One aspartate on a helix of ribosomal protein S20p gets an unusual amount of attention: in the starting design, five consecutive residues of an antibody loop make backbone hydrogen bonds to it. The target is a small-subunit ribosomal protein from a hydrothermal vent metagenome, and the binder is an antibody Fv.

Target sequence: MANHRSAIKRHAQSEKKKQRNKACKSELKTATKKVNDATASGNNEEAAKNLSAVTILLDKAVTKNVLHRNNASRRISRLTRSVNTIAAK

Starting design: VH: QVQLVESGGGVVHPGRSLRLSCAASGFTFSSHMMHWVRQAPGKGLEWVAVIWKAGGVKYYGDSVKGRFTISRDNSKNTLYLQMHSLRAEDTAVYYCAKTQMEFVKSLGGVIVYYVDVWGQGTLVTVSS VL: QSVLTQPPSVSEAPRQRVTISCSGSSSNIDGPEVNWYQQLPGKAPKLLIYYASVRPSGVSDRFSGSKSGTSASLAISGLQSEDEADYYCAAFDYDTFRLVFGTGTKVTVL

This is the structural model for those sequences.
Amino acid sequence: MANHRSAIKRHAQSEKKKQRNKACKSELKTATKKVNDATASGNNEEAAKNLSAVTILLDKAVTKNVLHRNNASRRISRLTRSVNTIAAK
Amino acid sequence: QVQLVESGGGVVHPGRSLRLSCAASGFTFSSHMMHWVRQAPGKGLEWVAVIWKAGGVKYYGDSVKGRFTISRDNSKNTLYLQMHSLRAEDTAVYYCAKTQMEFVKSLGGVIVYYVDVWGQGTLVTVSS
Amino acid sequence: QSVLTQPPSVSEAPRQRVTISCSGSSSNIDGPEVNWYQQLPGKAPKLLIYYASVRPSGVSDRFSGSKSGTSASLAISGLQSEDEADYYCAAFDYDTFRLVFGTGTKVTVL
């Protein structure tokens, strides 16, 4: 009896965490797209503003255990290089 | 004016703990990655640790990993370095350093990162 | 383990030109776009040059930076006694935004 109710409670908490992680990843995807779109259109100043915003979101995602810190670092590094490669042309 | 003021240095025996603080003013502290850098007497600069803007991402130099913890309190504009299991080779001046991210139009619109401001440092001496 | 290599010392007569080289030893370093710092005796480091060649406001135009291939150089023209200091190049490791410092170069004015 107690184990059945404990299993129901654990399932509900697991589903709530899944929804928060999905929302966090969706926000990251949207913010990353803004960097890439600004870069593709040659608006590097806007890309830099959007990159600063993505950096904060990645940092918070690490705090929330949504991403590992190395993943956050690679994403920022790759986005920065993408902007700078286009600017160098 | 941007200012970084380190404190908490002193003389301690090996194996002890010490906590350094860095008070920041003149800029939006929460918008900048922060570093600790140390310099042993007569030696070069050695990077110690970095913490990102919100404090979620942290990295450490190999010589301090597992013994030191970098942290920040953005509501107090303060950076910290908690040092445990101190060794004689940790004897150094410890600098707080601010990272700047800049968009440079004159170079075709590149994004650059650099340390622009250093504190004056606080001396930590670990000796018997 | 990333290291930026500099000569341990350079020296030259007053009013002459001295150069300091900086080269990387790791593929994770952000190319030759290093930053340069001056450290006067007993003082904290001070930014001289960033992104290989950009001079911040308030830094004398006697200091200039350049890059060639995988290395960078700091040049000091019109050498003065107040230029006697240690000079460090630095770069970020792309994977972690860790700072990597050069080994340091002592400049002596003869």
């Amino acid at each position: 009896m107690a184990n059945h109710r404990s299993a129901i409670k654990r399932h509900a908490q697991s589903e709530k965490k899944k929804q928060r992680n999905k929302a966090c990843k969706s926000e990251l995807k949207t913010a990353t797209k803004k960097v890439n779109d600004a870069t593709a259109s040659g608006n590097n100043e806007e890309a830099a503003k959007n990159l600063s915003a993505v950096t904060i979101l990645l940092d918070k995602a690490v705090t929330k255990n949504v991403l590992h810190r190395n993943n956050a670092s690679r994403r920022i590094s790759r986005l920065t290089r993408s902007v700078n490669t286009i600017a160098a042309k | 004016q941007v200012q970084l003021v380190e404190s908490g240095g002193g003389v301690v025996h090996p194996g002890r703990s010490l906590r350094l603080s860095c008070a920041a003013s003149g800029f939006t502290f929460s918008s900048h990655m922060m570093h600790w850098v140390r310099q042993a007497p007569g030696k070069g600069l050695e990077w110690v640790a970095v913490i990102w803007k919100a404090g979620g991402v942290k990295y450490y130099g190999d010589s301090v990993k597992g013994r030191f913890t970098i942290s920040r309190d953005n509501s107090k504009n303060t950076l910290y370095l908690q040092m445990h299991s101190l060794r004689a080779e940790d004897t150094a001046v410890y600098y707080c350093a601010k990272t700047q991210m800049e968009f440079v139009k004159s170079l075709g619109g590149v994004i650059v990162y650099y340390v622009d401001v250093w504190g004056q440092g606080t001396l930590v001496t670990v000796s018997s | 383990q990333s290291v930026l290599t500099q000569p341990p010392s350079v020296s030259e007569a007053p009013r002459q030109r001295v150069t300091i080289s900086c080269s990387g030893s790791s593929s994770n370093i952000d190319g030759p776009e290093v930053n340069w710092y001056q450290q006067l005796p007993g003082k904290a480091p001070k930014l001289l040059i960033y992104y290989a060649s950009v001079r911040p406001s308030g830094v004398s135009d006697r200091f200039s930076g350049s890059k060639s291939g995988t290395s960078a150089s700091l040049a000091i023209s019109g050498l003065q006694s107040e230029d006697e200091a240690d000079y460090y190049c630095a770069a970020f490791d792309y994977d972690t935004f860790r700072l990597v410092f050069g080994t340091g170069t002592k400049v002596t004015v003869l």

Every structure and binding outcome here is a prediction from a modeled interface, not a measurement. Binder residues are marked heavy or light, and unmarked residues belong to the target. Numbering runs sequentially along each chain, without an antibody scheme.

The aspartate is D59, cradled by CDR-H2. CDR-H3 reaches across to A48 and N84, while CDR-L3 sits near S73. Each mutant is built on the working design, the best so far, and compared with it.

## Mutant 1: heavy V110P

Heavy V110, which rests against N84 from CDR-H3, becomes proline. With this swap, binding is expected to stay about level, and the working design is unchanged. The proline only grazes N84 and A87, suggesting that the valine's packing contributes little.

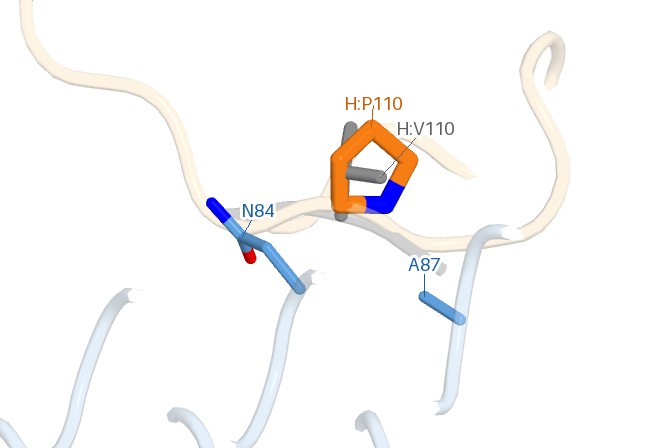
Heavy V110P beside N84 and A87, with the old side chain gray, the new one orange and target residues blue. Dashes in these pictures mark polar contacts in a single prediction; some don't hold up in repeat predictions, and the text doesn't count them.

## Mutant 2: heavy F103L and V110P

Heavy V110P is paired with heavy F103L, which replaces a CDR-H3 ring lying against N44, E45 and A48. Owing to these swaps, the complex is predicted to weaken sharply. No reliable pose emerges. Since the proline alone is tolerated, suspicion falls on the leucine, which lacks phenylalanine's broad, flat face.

------------------------------------

Whenever "aspartate" occurs in a line of the entries, copy that line.

_TASK RESPONSE_
One aspartate on a helix of ribosomal protein S20p gets an unusual amount of attention: in the starting design, five consecutive residues of an antibody loop make backbone hydrogen bonds to it. The target is a small-subunit ribosomal protein from a hydrothermal vent metagenome, and the binder is an antibody Fv.
The aspartate is D59, cradled by CDR-H2. CDR-H3 reaches across to A48 and N84, while CDR-L3 sits near S73. Each mutant is built on the working design, the best so far, and compared with it.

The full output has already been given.